Influence of Regional Temperature Anomalies on Strawberry Yield: A Study Using Multivariate Copula Analysis

Abstract

A thorough understanding of the impact of climatic factors on agricultural production is crucial for improving crop models and enhancing predictability of crop prices and yields. Fluctuations in crop yield and price can have significant implications for the market sector and farming community. Given the projected increase in frequency and intensity of extreme events, reliable modelling of cropping patterns becomes essential. Temperature anomalies are expected to play a prominent role in future extreme events, emphasizing the need to comprehend their influence on crop yield.
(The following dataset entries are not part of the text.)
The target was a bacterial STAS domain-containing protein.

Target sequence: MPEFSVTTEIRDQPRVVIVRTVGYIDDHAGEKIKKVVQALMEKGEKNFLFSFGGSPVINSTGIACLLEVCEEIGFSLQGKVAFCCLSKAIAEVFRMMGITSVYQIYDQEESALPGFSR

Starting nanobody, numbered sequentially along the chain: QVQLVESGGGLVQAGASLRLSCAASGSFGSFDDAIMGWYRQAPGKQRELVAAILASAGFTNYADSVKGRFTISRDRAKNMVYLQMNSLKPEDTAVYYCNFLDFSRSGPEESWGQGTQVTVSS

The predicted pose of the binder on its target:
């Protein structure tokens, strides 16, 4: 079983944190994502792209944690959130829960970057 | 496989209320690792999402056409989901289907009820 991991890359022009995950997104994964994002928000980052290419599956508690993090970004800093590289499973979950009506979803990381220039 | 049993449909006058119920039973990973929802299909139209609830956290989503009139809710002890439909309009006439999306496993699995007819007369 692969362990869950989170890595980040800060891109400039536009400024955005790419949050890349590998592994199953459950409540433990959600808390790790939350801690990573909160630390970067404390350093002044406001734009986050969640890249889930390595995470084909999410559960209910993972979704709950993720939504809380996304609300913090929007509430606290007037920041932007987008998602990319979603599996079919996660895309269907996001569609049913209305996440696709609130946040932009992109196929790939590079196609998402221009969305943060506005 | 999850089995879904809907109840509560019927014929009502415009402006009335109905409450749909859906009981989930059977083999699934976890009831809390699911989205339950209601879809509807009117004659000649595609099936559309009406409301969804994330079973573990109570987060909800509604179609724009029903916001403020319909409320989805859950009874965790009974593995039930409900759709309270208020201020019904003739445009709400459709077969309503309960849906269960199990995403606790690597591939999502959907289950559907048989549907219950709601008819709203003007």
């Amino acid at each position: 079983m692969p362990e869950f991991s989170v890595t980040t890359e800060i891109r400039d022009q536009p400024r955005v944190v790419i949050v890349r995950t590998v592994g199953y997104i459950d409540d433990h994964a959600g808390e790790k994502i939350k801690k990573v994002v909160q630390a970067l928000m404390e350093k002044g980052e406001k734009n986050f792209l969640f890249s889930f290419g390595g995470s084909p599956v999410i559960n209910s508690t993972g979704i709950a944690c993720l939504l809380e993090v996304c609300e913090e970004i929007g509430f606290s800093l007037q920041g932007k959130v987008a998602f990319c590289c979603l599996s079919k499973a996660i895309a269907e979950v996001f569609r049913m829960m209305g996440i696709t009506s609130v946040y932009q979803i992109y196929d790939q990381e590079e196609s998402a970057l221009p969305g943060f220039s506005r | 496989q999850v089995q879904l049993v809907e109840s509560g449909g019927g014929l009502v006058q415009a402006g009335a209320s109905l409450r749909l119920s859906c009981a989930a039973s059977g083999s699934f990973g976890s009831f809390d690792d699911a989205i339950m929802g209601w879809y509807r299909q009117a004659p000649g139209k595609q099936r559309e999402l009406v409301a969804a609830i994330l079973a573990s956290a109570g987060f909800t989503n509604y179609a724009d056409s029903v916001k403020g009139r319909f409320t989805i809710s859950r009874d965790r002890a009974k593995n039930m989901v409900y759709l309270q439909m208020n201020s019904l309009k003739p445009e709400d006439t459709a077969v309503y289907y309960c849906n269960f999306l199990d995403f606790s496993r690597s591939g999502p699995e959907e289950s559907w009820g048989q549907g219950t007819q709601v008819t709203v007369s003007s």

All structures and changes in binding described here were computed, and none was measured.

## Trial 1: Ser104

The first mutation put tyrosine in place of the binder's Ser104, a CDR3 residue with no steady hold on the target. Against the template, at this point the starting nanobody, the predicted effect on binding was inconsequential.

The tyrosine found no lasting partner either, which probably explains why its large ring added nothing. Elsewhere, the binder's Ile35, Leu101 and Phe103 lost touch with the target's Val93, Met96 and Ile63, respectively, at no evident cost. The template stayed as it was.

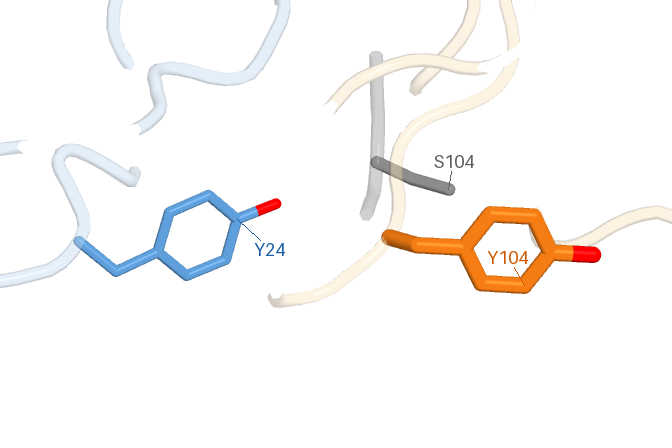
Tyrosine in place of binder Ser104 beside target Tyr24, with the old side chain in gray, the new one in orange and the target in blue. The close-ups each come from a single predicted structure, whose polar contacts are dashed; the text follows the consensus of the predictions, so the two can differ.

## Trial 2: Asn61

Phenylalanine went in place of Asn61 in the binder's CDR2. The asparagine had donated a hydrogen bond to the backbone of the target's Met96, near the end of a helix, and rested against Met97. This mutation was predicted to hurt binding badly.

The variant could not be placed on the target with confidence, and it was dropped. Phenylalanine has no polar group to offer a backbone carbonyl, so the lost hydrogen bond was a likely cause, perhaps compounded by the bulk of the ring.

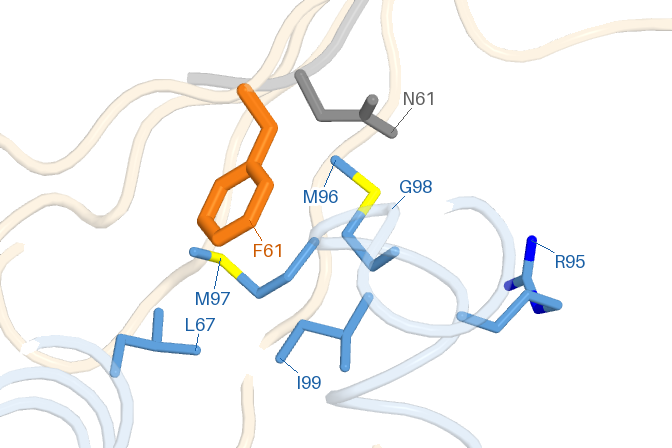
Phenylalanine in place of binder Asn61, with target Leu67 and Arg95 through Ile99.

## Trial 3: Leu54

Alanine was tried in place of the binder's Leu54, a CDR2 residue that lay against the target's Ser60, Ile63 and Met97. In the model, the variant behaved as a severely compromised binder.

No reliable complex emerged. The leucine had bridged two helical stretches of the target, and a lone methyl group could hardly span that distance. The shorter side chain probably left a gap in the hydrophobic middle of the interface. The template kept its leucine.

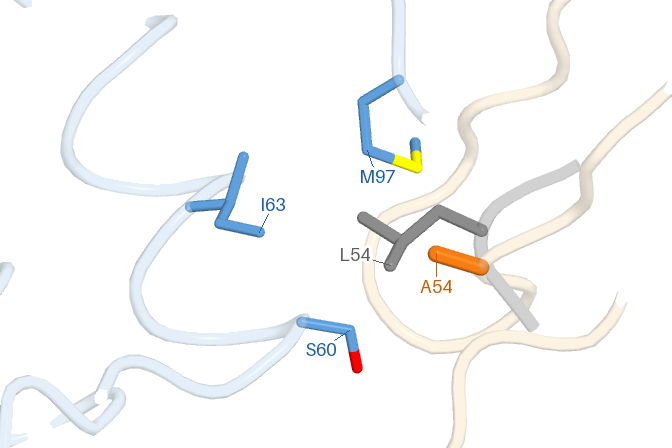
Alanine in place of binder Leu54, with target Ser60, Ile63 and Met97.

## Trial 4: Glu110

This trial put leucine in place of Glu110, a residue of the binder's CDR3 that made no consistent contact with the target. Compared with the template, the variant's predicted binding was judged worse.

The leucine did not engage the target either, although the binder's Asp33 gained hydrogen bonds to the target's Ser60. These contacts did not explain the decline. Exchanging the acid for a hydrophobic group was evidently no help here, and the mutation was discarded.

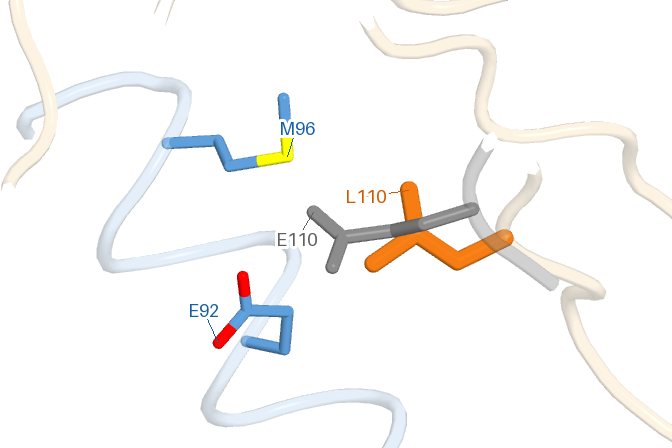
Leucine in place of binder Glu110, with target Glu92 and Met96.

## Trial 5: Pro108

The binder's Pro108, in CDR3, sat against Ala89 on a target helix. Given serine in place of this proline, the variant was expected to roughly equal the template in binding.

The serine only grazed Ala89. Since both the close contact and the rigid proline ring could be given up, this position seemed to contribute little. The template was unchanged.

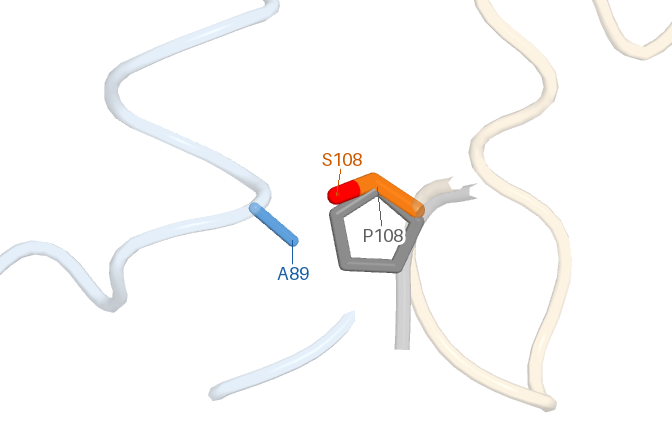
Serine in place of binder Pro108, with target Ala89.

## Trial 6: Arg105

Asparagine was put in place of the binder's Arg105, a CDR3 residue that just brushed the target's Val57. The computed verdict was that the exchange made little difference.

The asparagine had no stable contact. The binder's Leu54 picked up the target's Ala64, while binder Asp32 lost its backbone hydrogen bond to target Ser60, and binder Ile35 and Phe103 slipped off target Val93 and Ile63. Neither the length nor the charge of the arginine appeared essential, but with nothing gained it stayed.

Forecasting extreme yield, which encompasses both the highest and lowest levels of agricultural production within a given time period, along with peak crop prices representing the highest market values, poses greater challenges in forecasting compared to other values. Probability-based predictions, accounting for uncertainty and variability, offer a more accurate approach for extreme value estimation and risk assessment. In this study, we employ a multivariate analysis based on vine copula to explore the interdependencies between temperature anomalies and daily strawberry yield in Santa Maria, California. By considering the maximum and minimum daily yields each month, we observe an increased probability of yield loss with rising temperature anomalies. While we do not explicitly consider the specific impacts of temperature anomalies under individual Representative Concentration Pathway (RCP) scenarios, our analysis is conducted within the broader context of the current global warming scenario. This allows us to capture the overall anticipated effects of regional temperature anomalies on agriculture. The findings of this study have potential impacts and consequences for understanding the vulnerability of agricultural systems and improving crop model predictions. By enhancing our understanding of the relationships between temperature anomalies and crop yield, we can inform decision-making processes related to the impact of climate change on agriculture. This research contributes to the ongoing efforts in improving agricultural sustainability and resilience in the face of changing climatic conditions.